Collected data entries:

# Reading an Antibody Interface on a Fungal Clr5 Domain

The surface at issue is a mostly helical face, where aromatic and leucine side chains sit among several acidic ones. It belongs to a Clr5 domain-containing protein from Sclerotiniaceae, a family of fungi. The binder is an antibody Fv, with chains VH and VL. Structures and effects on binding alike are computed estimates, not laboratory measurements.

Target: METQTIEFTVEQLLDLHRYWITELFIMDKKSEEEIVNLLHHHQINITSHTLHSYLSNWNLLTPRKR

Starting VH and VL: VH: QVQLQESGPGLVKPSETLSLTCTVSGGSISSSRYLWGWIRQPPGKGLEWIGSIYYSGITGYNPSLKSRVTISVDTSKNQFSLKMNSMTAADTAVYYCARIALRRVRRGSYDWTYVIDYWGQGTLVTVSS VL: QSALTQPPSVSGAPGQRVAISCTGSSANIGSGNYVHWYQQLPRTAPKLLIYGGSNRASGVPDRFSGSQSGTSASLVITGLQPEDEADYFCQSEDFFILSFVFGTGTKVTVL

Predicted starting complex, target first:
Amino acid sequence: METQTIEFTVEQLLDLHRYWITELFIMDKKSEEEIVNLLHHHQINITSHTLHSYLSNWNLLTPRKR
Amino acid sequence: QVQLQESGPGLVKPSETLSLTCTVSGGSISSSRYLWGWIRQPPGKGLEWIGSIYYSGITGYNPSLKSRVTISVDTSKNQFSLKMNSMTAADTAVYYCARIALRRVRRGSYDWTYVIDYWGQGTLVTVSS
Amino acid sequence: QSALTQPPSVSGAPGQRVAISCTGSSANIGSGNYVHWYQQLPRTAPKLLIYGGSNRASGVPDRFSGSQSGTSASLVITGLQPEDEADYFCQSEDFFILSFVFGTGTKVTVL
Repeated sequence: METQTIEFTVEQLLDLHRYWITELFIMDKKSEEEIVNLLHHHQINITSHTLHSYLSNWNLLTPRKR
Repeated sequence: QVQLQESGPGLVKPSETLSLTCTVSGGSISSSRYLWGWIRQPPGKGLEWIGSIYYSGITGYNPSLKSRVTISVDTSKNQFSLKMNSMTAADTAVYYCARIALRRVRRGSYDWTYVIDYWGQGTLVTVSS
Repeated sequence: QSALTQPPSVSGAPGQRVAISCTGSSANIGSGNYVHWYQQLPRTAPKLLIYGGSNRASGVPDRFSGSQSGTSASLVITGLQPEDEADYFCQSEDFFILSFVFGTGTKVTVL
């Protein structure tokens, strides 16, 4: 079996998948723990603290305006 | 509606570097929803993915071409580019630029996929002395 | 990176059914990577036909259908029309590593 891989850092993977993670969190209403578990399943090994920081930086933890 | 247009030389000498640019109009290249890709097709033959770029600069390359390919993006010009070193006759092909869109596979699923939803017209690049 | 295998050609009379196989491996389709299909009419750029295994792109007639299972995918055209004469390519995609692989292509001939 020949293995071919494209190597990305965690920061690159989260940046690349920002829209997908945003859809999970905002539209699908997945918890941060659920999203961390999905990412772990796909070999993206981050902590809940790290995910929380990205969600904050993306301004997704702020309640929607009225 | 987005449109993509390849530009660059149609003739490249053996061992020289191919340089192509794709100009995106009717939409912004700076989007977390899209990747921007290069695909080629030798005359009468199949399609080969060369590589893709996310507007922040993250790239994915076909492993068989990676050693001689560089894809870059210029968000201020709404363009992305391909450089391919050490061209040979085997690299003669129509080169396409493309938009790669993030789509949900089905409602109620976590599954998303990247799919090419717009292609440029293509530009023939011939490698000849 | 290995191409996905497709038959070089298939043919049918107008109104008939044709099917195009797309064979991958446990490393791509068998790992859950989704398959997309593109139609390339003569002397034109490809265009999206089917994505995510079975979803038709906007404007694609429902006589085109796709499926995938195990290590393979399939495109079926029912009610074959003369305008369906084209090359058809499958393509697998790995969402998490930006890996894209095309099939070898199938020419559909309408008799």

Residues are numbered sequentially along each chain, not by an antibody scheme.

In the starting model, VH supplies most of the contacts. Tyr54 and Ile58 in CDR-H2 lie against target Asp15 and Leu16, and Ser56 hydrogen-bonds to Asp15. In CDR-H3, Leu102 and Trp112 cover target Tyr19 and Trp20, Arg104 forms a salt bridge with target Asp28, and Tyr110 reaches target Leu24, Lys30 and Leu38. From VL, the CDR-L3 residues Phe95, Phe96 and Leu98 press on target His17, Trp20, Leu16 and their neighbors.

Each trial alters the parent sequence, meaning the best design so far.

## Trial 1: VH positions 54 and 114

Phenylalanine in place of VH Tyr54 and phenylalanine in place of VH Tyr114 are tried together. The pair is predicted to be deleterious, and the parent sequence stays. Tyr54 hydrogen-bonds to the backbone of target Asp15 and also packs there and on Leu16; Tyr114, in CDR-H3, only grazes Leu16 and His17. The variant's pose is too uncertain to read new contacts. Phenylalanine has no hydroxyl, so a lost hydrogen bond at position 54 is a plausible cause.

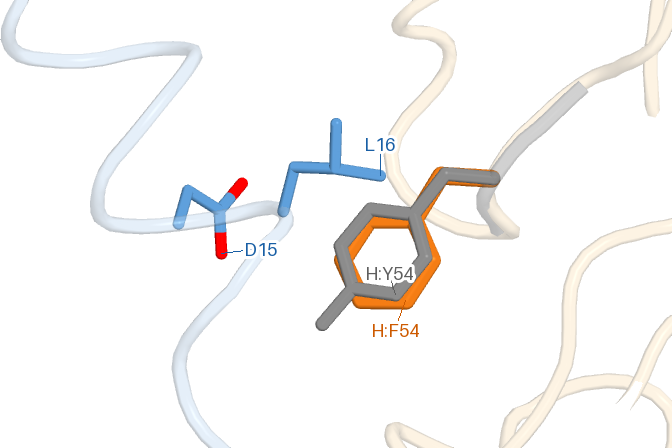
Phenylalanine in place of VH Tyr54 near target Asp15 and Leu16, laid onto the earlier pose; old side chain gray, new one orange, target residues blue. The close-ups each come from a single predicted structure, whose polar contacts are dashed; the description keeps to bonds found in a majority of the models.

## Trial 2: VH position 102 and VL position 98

TO DO:
Return, from the data, each line where the string "parent" occurs.

RESPONSE AREA:
Each trial alters the parent sequence, meaning the best design so far.
Phenylalanine in place of VH Tyr54 and phenylalanine in place of VH Tyr114 are tried together. The pair is predicted to be deleterious, and the parent sequence stays. Tyr54 hydrogen-bonds to the backbone of target Asp15 and also packs there and on Leu16; Tyr114, in CDR-H3, only grazes Leu16 and His17. The variant's pose is too uncertain to read new contacts. Phenylalanine has no hydroxyl, so a lost hydrogen bond at position 54 is a plausible cause.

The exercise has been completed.